Task goal:
Every line from the one holding "Q: Returning to" through the last line of the records must be retyped exactly, and no other line or picture may appear in the copy.

*** Opening Data shown ***

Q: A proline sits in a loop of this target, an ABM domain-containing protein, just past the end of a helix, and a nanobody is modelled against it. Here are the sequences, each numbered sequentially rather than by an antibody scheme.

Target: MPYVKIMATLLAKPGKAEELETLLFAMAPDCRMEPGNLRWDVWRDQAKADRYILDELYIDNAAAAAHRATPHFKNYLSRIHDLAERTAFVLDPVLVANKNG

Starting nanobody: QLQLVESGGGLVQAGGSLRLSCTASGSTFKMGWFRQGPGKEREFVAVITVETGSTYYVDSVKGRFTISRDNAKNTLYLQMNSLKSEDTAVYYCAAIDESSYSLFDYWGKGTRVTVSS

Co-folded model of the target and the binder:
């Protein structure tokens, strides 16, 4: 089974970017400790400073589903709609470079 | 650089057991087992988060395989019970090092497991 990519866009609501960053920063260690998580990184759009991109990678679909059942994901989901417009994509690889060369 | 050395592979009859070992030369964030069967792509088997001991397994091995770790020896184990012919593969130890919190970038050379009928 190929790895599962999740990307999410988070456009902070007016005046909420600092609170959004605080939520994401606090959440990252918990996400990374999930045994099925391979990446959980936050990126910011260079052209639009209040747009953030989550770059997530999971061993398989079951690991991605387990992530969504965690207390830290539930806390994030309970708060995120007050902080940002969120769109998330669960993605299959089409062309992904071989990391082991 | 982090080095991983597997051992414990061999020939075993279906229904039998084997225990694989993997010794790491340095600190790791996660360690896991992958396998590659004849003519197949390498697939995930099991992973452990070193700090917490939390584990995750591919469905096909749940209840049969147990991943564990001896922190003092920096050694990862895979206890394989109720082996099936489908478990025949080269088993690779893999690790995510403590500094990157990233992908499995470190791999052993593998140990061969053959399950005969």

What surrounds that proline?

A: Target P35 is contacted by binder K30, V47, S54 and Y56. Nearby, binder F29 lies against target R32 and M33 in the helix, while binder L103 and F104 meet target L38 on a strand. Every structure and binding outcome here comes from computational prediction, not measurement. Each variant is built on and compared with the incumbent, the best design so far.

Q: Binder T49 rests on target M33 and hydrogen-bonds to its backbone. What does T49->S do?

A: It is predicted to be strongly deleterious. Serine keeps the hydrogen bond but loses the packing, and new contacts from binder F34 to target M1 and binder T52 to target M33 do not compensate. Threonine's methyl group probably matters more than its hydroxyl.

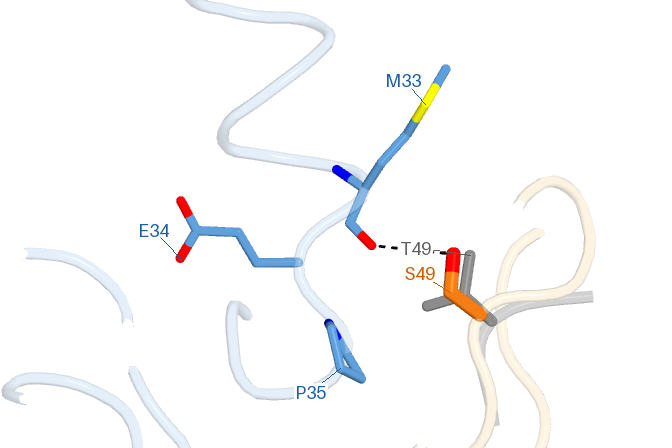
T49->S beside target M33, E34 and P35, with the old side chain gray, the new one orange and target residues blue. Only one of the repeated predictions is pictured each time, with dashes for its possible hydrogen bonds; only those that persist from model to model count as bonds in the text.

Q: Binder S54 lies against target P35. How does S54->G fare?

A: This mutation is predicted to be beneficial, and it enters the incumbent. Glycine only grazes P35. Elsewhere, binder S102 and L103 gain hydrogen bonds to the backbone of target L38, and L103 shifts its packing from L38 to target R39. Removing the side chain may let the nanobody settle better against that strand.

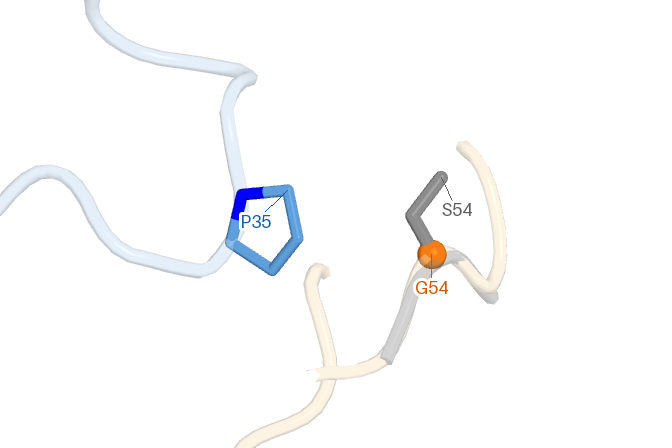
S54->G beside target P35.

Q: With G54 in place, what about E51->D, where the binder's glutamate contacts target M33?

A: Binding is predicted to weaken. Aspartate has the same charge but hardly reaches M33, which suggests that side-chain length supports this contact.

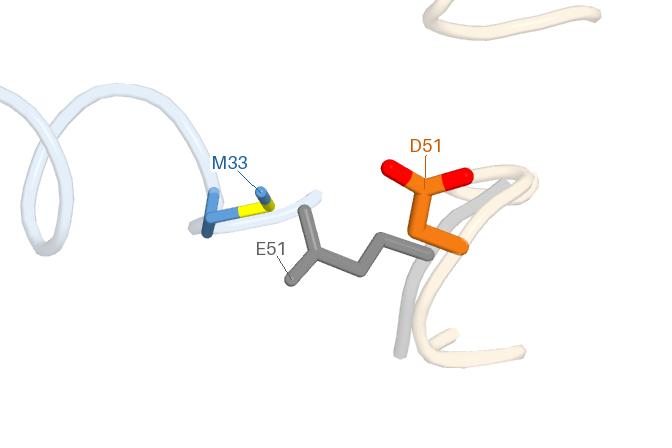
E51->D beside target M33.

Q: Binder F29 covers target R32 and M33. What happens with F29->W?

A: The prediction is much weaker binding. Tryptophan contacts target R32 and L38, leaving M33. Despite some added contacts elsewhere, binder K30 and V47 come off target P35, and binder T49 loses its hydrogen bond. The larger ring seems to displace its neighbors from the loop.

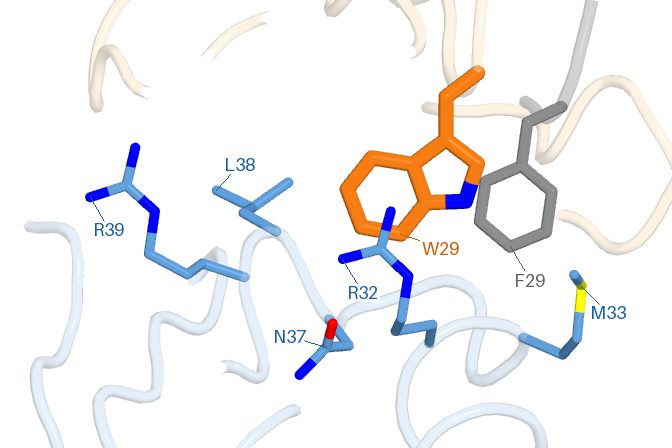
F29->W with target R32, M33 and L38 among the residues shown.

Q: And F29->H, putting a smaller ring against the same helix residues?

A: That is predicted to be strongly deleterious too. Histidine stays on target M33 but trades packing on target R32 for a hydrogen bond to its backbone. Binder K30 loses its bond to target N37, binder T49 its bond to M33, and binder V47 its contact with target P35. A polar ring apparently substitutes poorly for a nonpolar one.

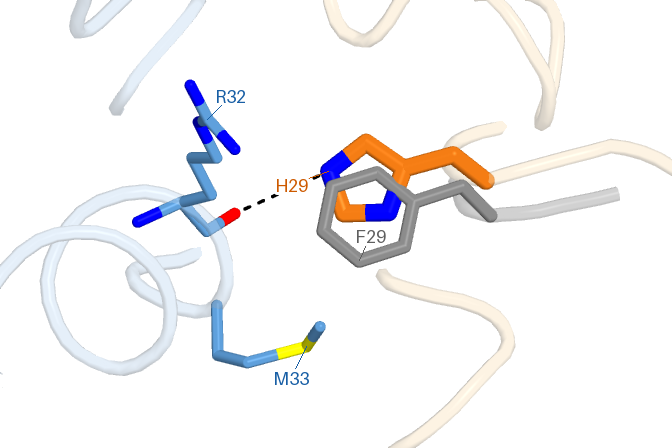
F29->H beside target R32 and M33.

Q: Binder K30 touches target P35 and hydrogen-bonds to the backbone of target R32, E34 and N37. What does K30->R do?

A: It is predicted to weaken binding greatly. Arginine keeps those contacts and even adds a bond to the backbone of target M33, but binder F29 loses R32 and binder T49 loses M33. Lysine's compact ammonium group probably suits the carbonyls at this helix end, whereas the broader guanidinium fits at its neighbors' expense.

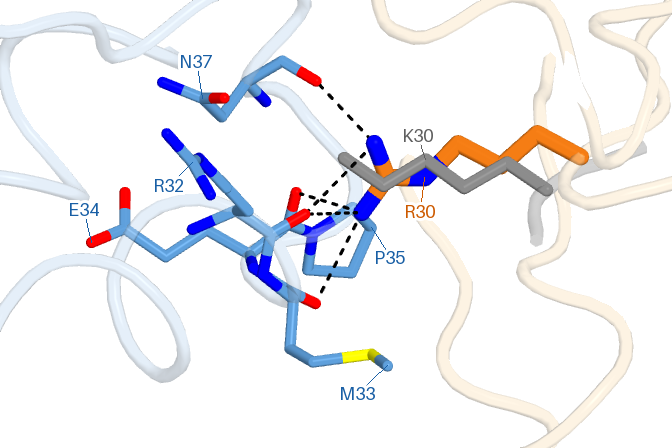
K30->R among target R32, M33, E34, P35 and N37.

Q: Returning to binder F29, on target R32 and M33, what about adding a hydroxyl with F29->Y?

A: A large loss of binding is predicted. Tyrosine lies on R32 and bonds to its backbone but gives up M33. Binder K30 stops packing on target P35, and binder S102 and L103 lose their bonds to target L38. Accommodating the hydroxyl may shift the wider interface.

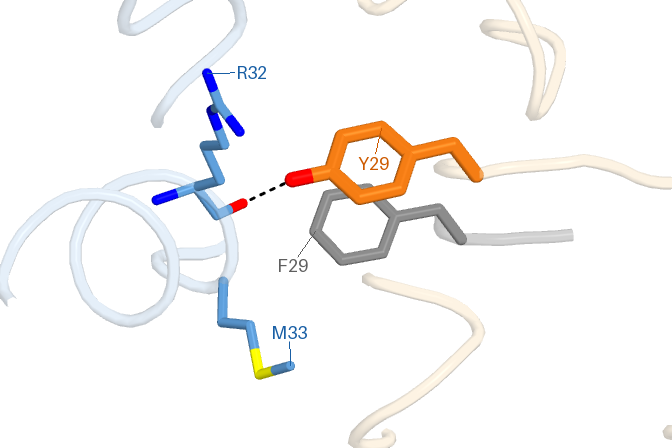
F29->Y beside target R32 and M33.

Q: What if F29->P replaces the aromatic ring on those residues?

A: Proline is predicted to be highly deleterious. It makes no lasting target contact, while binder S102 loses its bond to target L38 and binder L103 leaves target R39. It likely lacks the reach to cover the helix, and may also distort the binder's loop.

*** Closing Data shown ***

Response below:
Q: Returning to binder F29, on target R32 and M33, what about adding a hydroxyl with F29->Y?

A: A large loss of binding is predicted. Tyrosine lies on R32 and bonds to its backbone but gives up M33. Binder K30 stops packing on target P35, and binder S102 and L103 lose their bonds to target L38. Accommodating the hydroxyl may shift the wider interface.

F29->Y beside target R32 and M33.

Q: What if F29->P replaces the aromatic ring on those residues?

A: Proline is predicted to be highly deleterious. It makes no lasting target contact, while binder S102 loses its bond to target L38 and binder L103 leaves target R39. It likely lacks the reach to cover the helix, and may also distort the binder's loop.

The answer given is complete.